Question

Beta and proton are accelerated by the same potential , their de-Broglie ( Mass of proton=mass of neutron), their de-Broglie wavelength have the ratio if the mass of an electron is 2.
(a) $1:2$
(b) $1:4$
(c) $1:1$
(d) $1:33$

Answer 1

Hint: Beta particles are the high moving electron particles emitted by the radioactive decay and we can find the ratio of the de-Broglie wavelength of the beta particle and the proton by using the formula as $\lambda =\dfrac{h}{\sqrt{2mqV}}$. Now solve it.

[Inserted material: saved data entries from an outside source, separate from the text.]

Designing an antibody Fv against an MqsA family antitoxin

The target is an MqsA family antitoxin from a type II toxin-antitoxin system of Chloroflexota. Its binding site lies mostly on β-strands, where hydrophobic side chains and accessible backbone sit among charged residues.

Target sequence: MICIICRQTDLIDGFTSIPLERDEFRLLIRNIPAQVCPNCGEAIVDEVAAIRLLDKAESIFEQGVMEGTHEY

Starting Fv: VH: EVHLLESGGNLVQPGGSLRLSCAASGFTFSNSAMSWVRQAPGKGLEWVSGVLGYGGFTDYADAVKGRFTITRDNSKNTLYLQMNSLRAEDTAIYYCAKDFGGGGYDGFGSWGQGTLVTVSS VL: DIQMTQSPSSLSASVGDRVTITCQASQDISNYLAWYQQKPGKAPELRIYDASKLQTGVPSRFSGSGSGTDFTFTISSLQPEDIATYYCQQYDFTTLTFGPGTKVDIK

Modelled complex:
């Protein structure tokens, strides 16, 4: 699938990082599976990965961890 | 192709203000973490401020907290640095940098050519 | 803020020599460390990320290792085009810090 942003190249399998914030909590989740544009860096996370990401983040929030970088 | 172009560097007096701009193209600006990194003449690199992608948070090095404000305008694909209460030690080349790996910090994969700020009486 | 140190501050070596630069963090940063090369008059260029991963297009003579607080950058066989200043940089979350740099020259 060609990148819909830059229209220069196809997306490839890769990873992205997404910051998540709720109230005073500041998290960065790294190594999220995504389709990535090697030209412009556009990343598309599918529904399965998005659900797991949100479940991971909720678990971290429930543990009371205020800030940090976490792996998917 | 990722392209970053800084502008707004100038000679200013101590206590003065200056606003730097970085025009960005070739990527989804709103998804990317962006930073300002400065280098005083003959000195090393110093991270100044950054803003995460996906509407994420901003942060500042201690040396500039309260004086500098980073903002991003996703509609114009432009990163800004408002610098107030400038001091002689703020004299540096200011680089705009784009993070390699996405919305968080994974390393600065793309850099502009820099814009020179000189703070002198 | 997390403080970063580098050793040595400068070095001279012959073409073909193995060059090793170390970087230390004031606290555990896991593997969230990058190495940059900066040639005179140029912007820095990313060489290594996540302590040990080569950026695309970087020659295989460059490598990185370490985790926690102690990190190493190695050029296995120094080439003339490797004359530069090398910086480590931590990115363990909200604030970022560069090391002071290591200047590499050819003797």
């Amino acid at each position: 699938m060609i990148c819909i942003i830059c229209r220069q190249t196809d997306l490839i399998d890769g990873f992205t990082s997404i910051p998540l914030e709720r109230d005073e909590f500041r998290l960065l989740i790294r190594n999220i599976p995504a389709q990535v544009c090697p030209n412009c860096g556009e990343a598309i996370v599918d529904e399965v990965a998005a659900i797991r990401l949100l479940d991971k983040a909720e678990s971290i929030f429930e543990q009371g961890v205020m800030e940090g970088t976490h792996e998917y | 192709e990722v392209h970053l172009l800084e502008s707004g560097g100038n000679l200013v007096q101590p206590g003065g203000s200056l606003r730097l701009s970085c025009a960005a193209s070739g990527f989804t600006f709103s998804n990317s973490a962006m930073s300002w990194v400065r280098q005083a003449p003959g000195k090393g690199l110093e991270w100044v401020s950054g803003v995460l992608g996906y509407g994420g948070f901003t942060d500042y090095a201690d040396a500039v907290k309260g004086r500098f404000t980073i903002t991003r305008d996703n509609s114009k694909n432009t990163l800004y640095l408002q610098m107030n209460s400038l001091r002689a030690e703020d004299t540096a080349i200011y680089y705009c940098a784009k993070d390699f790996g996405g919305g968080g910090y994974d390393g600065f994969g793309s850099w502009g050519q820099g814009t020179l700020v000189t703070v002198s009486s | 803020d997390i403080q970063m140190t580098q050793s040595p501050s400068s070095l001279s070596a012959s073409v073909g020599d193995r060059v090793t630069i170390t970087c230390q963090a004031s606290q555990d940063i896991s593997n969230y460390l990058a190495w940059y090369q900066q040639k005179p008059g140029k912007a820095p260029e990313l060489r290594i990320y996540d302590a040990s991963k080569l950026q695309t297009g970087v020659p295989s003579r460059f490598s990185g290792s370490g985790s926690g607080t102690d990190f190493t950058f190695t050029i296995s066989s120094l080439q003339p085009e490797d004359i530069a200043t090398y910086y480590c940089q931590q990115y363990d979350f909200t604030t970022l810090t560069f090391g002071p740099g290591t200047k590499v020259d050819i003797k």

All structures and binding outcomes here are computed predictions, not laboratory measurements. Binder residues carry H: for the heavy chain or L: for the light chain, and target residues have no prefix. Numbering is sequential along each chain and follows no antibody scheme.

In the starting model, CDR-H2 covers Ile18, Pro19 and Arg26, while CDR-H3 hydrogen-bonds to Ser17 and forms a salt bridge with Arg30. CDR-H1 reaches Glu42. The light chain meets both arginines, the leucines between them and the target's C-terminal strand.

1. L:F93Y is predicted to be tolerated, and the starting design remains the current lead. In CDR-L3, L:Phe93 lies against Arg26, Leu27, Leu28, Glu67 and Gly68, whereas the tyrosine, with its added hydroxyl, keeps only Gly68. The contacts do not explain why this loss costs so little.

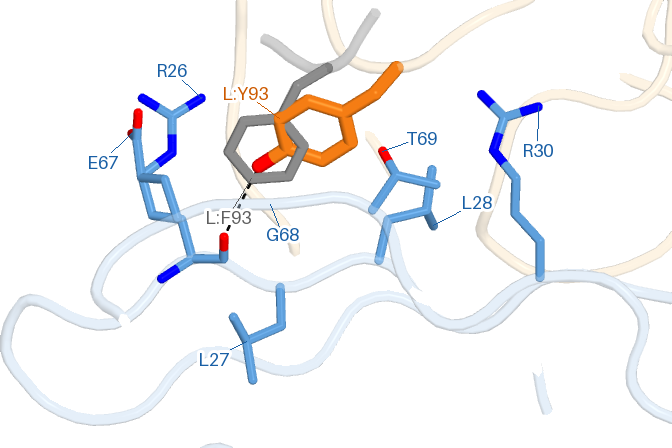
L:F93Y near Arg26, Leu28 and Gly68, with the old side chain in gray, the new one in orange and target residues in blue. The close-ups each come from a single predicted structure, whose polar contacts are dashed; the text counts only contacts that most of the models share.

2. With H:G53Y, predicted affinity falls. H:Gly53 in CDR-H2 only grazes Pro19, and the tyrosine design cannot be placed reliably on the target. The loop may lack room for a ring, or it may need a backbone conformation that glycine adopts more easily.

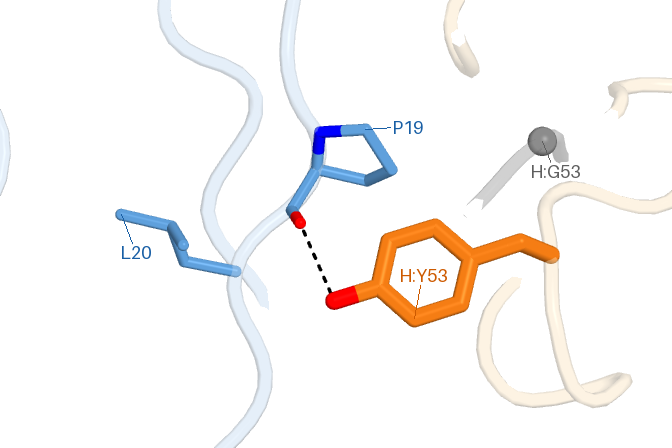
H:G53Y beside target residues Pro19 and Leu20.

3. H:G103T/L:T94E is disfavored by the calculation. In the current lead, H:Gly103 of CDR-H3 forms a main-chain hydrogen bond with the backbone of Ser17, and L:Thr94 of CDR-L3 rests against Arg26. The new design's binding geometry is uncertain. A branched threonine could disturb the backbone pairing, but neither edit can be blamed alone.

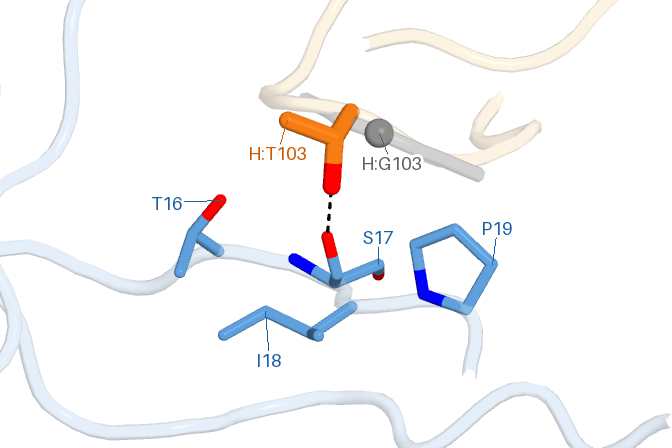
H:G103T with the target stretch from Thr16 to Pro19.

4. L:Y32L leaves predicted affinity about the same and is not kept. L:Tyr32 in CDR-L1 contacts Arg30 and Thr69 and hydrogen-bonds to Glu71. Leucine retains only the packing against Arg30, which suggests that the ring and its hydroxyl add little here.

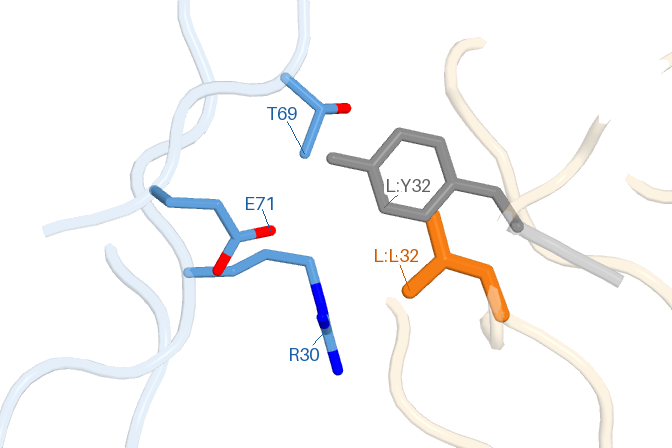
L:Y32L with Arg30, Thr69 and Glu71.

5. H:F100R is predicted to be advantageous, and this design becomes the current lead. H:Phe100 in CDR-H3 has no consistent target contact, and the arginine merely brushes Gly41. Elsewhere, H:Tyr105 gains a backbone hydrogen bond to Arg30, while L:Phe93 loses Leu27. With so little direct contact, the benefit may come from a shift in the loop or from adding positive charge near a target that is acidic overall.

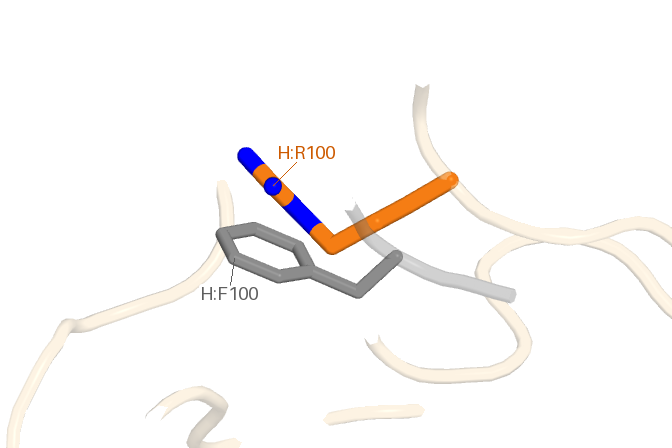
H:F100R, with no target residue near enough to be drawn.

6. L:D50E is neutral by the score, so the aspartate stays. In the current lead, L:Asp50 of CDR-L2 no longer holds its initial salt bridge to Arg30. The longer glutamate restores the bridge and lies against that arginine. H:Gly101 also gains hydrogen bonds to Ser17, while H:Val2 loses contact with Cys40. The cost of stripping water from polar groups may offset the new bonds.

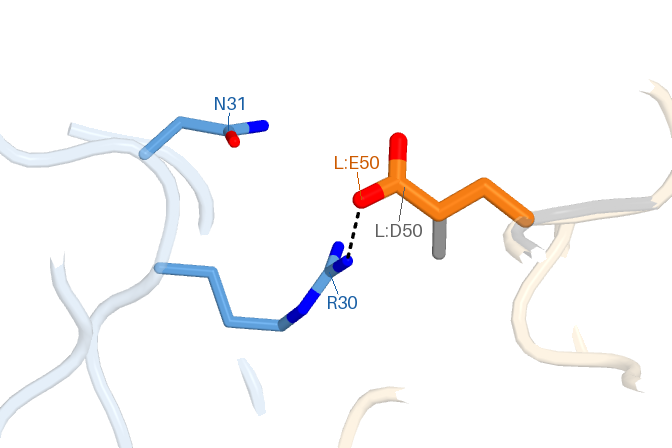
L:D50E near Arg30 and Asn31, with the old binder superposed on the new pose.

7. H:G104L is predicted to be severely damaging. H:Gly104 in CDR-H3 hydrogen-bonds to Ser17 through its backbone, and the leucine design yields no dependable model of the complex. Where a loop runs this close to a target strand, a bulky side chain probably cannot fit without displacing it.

Complete step by step solution:
First of all, let’s discuss what a beta particle and neurons are. Beta particles are the high-speed electron particles which are emitted by the decay of the radioactive nucleus.
On the other hand, protons are the neutral particles which consist of positive charge and are thus, positively charged particles.
Now considering the statement;
We can find the de-Broglie wavelength by using the relation as;
$\lambda =\dfrac{h}{\sqrt{2mqV}}$
Here, m is the mass, q is the charge and V is the potential difference.
Now we know that;
Both the beta and proton particles are having the same potential i.e. V (given)
Mass of electron is 2m (given)
Mass of the proton is m.
Charge i.e. q on the electron is e.
Charge i.e. q on the proton is e.
Therefore, the ratio of beta particle to proton is;
$\begin{align}
& \dfrac{{{\lambda }_{\beta }}}{{{\lambda }_{p}}}=\dfrac{h}{\sqrt{2mqV}}\times \dfrac{\sqrt{2mqV}}{h} \\
&\implies \dfrac{\sqrt{2meV}}{\sqrt{2\times 2m\times eV}} \\
&\implies \dfrac{1}{\sqrt{2}} \\
&\implies \dfrac{1}{1.414} \\
& \therefore \dfrac{{{\lambda }_{\beta }}}{{{\lambda }_{p}}}=\dfrac{1}{1}=1:1 \\
\end{align}$
Therefore, if the beta and proton are accelerated by the same potential , then their de-Broglie wavelength has the ratio as $1:1$.

Hence, option (c) is correct.

Note: Don’t get confused in the electrons and the beta-particles. Electrons are the negatively charged particles whereas on the other hand, beta particles are emitted only when the radioactive element undergoes nuclear decay and are the fast-moving electrons.